[Work instructions]: Each line below from the one containing "3. In terms" through the one containing "Close-up of VH L33I with target M36 and L73." is to be given again exactly, and no line outside that span.

Stored data entries:
____

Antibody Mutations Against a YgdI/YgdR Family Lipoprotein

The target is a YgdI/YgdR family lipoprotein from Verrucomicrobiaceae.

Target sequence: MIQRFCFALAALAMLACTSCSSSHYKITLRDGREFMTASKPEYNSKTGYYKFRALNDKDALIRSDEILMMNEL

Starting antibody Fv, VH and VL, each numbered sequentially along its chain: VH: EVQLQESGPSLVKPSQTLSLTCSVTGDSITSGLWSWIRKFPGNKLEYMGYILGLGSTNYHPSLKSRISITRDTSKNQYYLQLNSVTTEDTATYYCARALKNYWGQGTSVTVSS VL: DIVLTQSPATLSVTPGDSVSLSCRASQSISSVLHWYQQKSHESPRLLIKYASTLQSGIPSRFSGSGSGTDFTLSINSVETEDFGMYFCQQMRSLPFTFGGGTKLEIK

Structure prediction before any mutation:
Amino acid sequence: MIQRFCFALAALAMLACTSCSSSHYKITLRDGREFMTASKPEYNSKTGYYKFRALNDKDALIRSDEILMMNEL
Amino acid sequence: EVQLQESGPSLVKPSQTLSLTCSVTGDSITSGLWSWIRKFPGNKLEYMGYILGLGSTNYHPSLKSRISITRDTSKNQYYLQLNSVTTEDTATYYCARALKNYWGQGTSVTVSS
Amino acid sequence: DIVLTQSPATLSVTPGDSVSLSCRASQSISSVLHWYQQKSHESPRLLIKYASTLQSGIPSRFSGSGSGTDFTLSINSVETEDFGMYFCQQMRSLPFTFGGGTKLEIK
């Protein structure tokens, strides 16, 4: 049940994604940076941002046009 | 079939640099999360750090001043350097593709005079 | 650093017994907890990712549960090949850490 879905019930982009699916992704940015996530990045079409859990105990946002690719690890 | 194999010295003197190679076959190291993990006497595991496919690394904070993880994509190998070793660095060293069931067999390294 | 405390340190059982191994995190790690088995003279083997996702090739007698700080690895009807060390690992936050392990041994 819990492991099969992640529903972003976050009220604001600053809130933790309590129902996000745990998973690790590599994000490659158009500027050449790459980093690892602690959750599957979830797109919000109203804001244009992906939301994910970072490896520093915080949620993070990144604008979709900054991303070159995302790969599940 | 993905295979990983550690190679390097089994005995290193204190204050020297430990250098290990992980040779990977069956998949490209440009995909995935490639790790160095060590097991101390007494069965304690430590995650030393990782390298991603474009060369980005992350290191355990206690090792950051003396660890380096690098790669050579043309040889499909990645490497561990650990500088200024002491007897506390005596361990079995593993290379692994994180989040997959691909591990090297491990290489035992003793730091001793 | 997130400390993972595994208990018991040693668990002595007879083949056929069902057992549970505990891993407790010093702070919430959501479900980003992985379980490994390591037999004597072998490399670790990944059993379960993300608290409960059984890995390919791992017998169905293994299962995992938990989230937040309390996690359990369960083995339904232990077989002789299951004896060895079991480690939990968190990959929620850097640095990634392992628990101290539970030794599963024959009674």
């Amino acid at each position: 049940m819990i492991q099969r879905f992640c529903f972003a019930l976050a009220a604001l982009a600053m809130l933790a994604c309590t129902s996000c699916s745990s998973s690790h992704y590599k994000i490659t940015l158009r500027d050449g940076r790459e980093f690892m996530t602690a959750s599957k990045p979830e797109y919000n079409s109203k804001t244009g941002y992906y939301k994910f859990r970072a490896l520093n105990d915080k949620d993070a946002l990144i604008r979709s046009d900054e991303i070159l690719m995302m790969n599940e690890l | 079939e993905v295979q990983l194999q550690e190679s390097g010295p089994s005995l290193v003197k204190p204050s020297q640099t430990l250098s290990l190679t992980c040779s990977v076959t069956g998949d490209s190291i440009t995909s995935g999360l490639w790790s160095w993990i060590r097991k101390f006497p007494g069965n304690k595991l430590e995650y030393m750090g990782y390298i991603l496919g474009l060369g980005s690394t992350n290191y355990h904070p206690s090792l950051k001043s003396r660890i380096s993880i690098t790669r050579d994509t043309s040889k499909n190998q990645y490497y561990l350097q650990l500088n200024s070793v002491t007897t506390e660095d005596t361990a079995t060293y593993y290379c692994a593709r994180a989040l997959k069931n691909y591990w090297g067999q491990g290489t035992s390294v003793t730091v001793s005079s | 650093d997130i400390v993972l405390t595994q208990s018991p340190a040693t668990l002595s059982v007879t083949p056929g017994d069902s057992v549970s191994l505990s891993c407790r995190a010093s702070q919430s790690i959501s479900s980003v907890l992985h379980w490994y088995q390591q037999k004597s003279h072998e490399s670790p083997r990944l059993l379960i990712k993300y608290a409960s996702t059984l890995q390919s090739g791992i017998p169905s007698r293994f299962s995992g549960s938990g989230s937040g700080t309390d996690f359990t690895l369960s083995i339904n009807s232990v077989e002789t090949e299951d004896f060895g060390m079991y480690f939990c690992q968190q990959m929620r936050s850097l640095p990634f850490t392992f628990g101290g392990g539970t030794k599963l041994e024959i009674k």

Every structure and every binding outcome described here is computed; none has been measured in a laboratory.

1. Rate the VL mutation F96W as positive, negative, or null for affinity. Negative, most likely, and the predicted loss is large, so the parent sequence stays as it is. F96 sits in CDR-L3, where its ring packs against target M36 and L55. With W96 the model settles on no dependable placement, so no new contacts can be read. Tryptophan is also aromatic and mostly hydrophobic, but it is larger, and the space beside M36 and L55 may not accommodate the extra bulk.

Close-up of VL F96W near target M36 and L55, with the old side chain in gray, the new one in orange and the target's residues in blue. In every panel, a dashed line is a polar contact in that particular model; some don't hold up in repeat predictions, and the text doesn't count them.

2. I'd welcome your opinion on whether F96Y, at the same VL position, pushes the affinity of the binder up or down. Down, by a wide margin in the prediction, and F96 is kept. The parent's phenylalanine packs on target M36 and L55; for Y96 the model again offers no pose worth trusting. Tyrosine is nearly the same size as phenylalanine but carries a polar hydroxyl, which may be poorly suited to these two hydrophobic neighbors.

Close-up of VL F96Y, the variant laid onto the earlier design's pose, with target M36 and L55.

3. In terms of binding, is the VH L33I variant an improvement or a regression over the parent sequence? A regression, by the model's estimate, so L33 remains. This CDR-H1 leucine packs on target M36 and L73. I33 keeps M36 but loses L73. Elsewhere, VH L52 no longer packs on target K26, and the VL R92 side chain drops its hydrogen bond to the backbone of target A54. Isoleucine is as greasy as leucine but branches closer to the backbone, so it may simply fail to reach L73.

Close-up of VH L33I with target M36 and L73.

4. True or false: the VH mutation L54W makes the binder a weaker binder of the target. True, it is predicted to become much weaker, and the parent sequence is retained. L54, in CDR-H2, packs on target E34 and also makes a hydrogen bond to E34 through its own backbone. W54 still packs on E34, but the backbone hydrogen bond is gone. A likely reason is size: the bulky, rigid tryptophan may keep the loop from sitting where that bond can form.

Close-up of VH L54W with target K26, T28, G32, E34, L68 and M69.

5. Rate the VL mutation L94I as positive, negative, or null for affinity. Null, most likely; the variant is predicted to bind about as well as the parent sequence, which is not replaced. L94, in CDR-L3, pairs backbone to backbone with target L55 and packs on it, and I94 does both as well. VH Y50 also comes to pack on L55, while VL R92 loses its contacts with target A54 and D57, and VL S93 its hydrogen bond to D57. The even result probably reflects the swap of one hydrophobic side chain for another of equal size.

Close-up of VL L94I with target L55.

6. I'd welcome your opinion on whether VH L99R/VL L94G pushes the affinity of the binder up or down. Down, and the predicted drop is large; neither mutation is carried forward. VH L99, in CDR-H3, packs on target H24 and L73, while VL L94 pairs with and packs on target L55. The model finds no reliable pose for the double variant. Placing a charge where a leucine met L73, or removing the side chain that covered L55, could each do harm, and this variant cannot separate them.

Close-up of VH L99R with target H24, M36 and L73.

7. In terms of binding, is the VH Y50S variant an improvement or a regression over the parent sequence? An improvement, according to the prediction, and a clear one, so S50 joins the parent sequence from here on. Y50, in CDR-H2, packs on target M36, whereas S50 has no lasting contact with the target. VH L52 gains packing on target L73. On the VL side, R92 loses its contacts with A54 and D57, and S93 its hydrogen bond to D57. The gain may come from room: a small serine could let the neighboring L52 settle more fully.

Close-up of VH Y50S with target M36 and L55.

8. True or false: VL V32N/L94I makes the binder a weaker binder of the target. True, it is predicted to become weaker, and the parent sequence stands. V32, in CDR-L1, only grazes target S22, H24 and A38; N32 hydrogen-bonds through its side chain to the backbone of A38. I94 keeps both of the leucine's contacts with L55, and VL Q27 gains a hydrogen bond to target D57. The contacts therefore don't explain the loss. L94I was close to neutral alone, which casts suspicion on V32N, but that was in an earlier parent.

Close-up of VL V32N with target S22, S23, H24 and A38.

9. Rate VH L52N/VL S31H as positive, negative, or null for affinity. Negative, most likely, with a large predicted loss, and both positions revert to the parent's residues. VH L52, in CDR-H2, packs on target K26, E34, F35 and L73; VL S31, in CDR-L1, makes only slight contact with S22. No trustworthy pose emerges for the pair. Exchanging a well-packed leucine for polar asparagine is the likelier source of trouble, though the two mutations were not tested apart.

____

[Task answer]:
3. In terms of binding, is the VH L33I variant an improvement or a regression over the parent sequence? A regression, by the model's estimate, so L33 remains. This CDR-H1 leucine packs on target M36 and L73. I33 keeps M36 but loses L73. Elsewhere, VH L52 no longer packs on target K26, and the VL R92 side chain drops its hydrogen bond to the backbone of target A54. Isoleucine is as greasy as leucine but branches closer to the backbone, so it may simply fail to reach L73.

Close-up of VH L33I with target M36 and L73.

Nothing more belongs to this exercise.